RAW DATA:
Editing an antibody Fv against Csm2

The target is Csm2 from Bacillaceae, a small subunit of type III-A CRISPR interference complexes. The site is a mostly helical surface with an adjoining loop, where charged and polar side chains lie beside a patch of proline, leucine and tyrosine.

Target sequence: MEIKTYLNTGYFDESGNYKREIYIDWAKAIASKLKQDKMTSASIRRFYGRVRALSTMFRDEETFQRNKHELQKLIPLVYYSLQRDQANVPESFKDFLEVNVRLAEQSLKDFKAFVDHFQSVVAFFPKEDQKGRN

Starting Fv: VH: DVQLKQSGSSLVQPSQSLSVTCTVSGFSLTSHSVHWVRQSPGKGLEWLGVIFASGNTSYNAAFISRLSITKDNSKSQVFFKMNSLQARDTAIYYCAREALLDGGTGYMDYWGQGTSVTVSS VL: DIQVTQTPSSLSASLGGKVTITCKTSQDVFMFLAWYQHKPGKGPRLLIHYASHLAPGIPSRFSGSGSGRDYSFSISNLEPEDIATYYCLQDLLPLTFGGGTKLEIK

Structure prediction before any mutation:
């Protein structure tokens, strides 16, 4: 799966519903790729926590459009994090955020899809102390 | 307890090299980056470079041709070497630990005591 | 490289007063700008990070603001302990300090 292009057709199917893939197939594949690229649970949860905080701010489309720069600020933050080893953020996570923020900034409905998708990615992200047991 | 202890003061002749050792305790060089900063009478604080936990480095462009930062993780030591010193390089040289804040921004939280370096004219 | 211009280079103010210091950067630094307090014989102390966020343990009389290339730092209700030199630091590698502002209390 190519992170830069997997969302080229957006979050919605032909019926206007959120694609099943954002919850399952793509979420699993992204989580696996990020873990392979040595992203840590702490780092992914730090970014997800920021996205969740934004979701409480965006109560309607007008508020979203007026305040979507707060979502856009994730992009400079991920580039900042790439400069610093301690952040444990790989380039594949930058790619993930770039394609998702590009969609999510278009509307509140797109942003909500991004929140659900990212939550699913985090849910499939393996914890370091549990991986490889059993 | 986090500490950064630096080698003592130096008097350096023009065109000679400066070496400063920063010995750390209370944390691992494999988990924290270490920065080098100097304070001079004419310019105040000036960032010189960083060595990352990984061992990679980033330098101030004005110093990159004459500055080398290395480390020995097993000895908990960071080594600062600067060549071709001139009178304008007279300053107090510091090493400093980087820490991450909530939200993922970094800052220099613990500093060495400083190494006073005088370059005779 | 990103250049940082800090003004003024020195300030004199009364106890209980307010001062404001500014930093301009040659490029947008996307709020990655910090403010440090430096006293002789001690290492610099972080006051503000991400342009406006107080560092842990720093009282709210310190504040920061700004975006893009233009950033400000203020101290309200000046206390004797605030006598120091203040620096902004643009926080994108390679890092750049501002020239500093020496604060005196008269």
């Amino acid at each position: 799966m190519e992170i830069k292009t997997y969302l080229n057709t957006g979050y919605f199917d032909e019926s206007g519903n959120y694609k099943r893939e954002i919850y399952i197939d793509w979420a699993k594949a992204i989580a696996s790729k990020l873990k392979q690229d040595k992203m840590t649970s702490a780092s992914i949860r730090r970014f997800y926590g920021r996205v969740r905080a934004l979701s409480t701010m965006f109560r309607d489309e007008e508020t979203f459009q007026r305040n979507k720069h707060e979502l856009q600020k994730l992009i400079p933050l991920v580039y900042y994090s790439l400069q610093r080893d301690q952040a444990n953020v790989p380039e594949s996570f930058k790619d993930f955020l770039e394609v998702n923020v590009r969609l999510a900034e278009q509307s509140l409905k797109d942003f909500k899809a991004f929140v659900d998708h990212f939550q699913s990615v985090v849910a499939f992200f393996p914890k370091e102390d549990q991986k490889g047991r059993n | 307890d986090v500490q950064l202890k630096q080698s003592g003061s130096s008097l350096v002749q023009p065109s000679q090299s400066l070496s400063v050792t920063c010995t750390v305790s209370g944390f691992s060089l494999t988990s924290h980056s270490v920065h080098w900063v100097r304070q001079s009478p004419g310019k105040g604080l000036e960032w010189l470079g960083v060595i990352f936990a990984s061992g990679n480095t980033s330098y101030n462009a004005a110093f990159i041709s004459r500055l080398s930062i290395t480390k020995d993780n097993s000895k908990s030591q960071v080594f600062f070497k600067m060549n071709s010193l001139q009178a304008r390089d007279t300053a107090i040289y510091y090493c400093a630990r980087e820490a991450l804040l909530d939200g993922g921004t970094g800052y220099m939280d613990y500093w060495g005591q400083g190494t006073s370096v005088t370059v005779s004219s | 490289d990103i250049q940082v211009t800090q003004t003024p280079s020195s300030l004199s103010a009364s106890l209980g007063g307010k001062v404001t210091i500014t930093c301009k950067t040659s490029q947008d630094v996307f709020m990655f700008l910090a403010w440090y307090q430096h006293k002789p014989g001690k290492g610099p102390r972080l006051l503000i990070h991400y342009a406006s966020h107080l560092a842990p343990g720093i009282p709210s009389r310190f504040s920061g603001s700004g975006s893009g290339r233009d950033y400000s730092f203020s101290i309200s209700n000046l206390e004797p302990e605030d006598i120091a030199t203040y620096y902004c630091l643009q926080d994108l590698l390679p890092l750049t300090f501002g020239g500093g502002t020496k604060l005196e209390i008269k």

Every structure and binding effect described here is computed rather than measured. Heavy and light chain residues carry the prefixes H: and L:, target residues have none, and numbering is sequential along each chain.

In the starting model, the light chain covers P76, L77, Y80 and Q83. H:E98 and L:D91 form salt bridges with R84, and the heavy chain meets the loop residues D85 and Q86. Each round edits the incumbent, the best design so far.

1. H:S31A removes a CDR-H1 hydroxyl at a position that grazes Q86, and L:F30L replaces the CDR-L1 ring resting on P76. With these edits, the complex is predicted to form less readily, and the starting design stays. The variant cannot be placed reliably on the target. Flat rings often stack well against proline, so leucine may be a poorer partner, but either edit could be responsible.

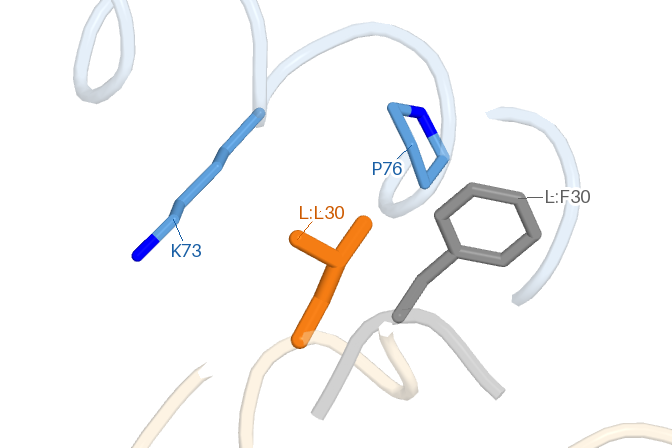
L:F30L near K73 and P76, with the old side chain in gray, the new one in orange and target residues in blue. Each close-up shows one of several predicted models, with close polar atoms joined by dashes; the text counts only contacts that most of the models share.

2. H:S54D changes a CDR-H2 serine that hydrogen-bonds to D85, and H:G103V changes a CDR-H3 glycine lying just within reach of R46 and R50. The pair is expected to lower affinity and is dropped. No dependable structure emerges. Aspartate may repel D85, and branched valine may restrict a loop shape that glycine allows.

YOUR ASSIGNMENT: Output must consist only of the listing's lines from the first through the line with "The target is", reproduced word for word.

ANSWER AREA:
Editing an antibody Fv against Csm2

The target is Csm2 from Bacillaceae, a small subunit of type III-A CRISPR interference complexes. The site is a mostly helical surface with an adjoining loop, where charged and polar side chains lie beside a patch of proline, leucine and tyrosine.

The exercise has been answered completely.